If you're from the south and you're planning a vacation to the east coast, be prepared for a quick shift in pace. Cities like New York and Boston are fast, fast, fast and if you don't keep up you'll get lost in the crowd.

Today I was walking in the beautiful 80 degree weather to exchange some articles of clothing at lunch before heading back to the white walls of the office. On my way back to the office, I encountered many tourists. Most of whom, I believe, had no idea what city they were even in let alone what to do now that they're here. About an hour ago, my friend Heather called to tell me about a tourist group she was stuck behind -- they were all wearing animal balloon hats. That's so unfortunate. But it got me thinking - maybe it would be valuable to put together a list of the most offensive things tourists do so that readers can avoid doing these things on their next trip.

Here we go:

  • Do not wear animal balloon hats. It's embarrassing. You look like a fool. And no one who lives in the area thinks you're cool.
  • If you have a map of the area you're visiting, please review it before leaving the hotel. Standing on a street corner staring at a huge map is slightly distracting. Especially for the cab driver who is barreling down the street and can't see around the corner because your big map is blocking his view.
  • Walk with the crowd, not against the crowd. If everyone is walking clockwise, it's safe to assume there is a good reason for this.
  • When following the crowd, please do not stop dead in your tracks and have a debate with your travel buddy about who is the most famous person buried in the graveyard you're about to visit. The other people on the sidewalk likely have somewhere to be. If you're in a tougher city, like New York City, Boston, Washington, DC, etc., residents will have no problem walking right over you. Should that happen, it's your own fault for stopping. I warned you.
  • When traveling to a foreign country where a language other than your first language is spoken, please be patient. Once the person you're trying to communicate with realizes that you're a tourist, they will likely slow down and help you. However, that does not mean you should slow down and speak in long syllables. "Wah-air is the baaath-roooom" is better understand when it's said properly. Rule of thumb: Better to make yourself out to look like a fool rather than the person you're requesting help from. You don't want to piss off a native of the area -- you don't know where you'll wind up.
  • There is no excuse for couples to wear matching outfits when on vacation. Ever.
  • If you're in a fast-paced city, pick up the pace! And vice-versa. If you're used to a fast-paced lifestyle and you're heading down south or to the Caribbean, relax...you'll have a better time and less people will try to offer you drugs to keep you calm.
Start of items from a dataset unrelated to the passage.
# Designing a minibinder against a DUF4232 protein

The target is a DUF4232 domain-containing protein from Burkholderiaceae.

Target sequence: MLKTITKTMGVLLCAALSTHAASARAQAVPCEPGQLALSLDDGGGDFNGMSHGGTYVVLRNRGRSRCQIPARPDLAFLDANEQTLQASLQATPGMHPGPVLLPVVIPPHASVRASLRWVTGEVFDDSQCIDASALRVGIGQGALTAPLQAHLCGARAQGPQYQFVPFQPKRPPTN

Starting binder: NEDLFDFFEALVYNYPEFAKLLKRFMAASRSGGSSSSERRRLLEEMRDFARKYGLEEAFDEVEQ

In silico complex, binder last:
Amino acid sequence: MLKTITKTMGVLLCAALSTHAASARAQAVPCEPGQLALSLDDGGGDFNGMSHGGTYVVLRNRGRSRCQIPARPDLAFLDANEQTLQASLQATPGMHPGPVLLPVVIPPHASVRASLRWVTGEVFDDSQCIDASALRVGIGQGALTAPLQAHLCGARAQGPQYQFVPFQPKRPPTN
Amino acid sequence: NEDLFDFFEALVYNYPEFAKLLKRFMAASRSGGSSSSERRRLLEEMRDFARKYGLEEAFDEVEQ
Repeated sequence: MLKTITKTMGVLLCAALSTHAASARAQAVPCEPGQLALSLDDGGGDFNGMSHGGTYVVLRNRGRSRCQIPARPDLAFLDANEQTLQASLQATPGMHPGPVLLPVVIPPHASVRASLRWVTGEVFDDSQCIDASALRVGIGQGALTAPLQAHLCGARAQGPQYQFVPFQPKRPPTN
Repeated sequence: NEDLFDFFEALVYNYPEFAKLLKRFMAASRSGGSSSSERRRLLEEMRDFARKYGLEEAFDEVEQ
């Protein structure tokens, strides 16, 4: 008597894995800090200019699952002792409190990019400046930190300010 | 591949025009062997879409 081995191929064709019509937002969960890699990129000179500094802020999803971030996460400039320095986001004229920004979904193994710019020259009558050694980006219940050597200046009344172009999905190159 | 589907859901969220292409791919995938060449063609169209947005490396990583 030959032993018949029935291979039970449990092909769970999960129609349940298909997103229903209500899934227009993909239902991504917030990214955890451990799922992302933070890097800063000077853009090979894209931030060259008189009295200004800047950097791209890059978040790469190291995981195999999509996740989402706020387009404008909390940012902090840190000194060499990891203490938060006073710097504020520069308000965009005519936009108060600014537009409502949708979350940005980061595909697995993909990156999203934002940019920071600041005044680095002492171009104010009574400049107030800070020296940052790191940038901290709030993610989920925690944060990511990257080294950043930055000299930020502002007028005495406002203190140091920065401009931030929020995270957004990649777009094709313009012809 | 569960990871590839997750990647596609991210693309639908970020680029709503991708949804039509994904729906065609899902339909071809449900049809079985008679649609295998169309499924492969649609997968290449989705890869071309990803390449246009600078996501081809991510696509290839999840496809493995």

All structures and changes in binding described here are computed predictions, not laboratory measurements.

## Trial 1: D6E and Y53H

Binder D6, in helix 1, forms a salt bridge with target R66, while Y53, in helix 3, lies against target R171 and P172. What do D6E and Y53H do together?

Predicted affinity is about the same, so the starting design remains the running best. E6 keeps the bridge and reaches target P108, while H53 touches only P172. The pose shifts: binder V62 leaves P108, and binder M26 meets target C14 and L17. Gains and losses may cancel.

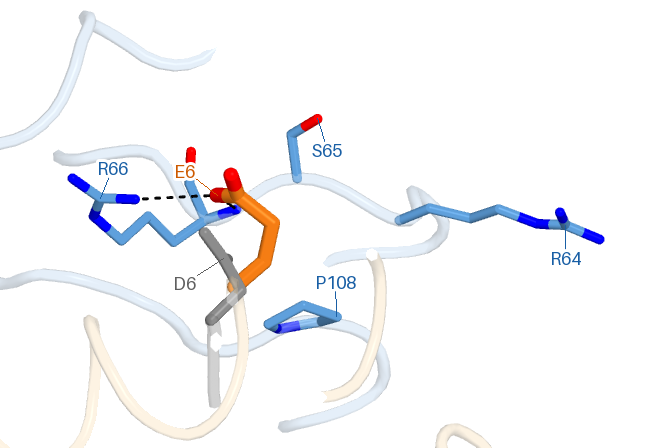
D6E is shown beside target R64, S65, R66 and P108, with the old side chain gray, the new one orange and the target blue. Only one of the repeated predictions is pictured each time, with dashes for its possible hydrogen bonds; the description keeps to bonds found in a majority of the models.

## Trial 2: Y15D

That's it for now. I'm sure I'll encounter more tourist faux-paus on my walk home tonight. Let me know what I've missed and remember... if you're heading somewhere new, plan ahead!


Happy Travels

3 comments:

Anonymous said...

AMEN!

I would add, however, if you are travelling to a city with public transportation (e.g. the T, Subway, Metro, Tube, etc.) don't try to be cool and NOT hang on to anything. WE ALL HANG ON TO SOMETHING. IT IS HOW YOU RIDE THE T!

aaaaaand I'm spent.

Legally Brunette said...

Boston (specifically the area around my office where the Freedom Trail runs) has been overrun with tourists this month including school field trips, family vacations, AARP group tours, and foreign students on spring break. I'm so glad they are getting to enjoy my hometown BUT they challenge my patience when groups of twenty stop walking and block the ENTIRE sidewalk. By far the best behaved are the Boy Scouts who march single file so as to not block my way...wish I had as much admiration for their uniforms =)

Jane said...

If you are coming to Maine, bring a sweater and a pair of long pants. It gets cool even in the summer.